The recent downturn in gold stocks and subsequent price holding pattern can be chalked up largely to the persistently tough economic outlook fundamentals and lack of any clear resolution to the contributing factors. It is a solid time to get in on some undervalued juniors that have upside-positive fundamentals and there is a whole host of locations in emerging and domestic markets to look at, each possessing their own pros and cons in terms of potential and logistics. Markets are clearly not impressed by twisting or QE anymore, and the speculative money is leaving a lot of these gold and silver stocks in trepidation over the impending fiscal cliff results. But gold has been outperforming the S&P since 2001, so it is hard not to be bullish on precious metals and the resource juniors, even if the precious metal stocks had been somewhat overbought as well before the recent dip, helping to generate it. Indeed, after nearly a decade of companies rushing into the sector, we are standing on the cusp of a potential discoveries boom, with numerous companies all across the globe set to realize production on new resources.
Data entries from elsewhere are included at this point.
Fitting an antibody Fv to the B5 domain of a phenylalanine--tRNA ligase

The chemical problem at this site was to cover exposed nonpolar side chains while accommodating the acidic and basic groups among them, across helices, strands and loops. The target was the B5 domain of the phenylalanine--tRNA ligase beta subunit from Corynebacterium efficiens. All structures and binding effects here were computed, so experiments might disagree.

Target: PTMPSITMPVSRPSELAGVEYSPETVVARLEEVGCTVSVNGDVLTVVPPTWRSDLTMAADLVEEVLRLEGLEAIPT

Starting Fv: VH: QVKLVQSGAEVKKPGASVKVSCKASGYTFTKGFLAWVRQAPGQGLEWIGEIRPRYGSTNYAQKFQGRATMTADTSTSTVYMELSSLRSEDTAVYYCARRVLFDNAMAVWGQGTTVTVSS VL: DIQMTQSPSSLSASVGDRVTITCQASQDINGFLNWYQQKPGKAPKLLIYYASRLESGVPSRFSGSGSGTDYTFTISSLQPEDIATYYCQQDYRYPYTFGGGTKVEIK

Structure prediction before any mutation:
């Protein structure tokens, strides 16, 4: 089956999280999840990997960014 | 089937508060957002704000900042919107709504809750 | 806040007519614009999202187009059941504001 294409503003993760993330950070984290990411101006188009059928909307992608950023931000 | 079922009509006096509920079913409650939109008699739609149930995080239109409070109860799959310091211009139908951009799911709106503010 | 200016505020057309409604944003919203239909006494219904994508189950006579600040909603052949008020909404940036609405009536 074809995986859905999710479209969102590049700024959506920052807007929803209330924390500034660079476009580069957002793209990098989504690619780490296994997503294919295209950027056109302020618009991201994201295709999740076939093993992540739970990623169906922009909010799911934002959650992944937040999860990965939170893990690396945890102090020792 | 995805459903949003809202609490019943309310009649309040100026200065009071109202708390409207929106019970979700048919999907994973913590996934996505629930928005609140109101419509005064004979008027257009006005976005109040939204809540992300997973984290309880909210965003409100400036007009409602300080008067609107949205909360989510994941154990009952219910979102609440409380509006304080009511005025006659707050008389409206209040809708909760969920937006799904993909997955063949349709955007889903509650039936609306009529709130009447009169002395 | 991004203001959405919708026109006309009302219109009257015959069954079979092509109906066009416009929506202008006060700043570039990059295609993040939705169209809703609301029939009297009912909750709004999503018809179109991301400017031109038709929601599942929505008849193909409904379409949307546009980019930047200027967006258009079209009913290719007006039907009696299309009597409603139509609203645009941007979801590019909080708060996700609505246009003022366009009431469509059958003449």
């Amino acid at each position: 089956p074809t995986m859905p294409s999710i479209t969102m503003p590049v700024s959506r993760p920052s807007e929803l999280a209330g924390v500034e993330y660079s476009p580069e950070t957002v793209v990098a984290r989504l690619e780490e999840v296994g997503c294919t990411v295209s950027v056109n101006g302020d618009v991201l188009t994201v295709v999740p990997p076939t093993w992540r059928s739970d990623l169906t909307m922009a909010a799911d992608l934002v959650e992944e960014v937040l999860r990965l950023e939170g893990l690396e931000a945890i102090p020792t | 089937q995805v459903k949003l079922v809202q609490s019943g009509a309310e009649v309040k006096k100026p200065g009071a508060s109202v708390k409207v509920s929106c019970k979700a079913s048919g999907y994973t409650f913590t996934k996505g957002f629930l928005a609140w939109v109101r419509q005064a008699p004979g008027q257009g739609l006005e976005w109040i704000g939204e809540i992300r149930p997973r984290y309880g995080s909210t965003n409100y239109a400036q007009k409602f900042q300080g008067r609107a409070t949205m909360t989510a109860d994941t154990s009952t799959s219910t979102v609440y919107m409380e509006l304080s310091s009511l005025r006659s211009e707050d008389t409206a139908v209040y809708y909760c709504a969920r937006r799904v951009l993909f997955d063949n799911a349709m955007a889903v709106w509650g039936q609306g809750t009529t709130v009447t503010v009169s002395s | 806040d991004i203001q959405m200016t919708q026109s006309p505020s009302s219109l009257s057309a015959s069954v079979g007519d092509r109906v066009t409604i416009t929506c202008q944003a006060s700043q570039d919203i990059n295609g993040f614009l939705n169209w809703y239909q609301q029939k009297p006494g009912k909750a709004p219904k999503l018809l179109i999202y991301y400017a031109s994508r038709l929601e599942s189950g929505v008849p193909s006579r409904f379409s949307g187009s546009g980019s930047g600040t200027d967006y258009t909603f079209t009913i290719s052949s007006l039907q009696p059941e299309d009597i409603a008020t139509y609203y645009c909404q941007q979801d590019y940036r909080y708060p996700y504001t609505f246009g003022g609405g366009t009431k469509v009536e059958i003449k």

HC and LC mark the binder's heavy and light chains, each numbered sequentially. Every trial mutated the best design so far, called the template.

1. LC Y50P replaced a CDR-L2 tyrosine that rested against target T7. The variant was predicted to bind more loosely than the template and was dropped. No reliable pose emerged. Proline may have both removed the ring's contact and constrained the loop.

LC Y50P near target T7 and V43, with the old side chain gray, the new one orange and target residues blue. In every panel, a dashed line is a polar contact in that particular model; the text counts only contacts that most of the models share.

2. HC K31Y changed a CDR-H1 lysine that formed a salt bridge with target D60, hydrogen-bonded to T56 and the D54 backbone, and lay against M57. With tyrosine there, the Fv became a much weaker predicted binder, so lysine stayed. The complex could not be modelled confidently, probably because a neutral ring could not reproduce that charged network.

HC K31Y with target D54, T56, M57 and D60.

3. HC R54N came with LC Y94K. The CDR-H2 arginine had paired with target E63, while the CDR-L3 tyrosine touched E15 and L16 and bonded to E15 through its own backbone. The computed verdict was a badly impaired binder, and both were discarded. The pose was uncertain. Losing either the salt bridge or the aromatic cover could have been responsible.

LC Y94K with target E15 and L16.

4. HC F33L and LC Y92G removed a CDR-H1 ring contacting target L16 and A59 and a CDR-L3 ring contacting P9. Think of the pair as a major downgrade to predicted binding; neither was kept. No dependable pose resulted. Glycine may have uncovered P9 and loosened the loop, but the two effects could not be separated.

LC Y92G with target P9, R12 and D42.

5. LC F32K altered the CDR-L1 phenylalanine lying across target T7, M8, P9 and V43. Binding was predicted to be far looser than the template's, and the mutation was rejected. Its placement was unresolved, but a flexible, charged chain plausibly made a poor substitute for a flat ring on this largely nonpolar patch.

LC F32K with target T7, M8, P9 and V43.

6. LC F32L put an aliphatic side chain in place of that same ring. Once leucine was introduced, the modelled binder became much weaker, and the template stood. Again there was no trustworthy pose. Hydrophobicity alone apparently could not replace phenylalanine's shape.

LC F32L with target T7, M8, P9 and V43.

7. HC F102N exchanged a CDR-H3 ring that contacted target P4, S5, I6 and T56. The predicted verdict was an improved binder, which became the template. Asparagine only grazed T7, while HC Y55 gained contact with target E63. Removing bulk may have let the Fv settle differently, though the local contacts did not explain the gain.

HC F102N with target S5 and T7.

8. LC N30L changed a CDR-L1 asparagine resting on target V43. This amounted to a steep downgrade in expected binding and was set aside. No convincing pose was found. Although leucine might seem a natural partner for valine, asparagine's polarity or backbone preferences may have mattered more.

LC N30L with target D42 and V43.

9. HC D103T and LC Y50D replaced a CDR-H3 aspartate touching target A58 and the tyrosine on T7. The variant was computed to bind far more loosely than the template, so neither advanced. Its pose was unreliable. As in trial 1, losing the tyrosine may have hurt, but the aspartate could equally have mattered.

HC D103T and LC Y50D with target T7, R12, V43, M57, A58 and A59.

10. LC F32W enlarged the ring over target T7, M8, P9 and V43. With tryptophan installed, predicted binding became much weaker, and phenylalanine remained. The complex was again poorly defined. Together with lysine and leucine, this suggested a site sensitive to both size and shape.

Another good example of a serious up and comer among the junior resource stocks is Mawson Resources Ltd. (OTCPK:MWSNF), which has quickly distinguished itself in Finland and Sweden, recently (Oct 29) clocking in outcrop grab samples on their flagship Rompas-Rajapalot project in northern Finland as high as 2,817g/t Au, with a 52 sample average in the 152.8 g/t range. With choice plays like this floating around, investors have a good way to turn a profit off the long-term effects of profligate government spending and endless money printing by central banks.
Disclosure: I have no positions in any stocks mentioned, and no plans to initiate any positions within the next 72 hours. I wrote this article myself, and it expresses my own opinions. I am not receiving compensation for it. I have no business relationship with any company whose stock is mentioned in this article.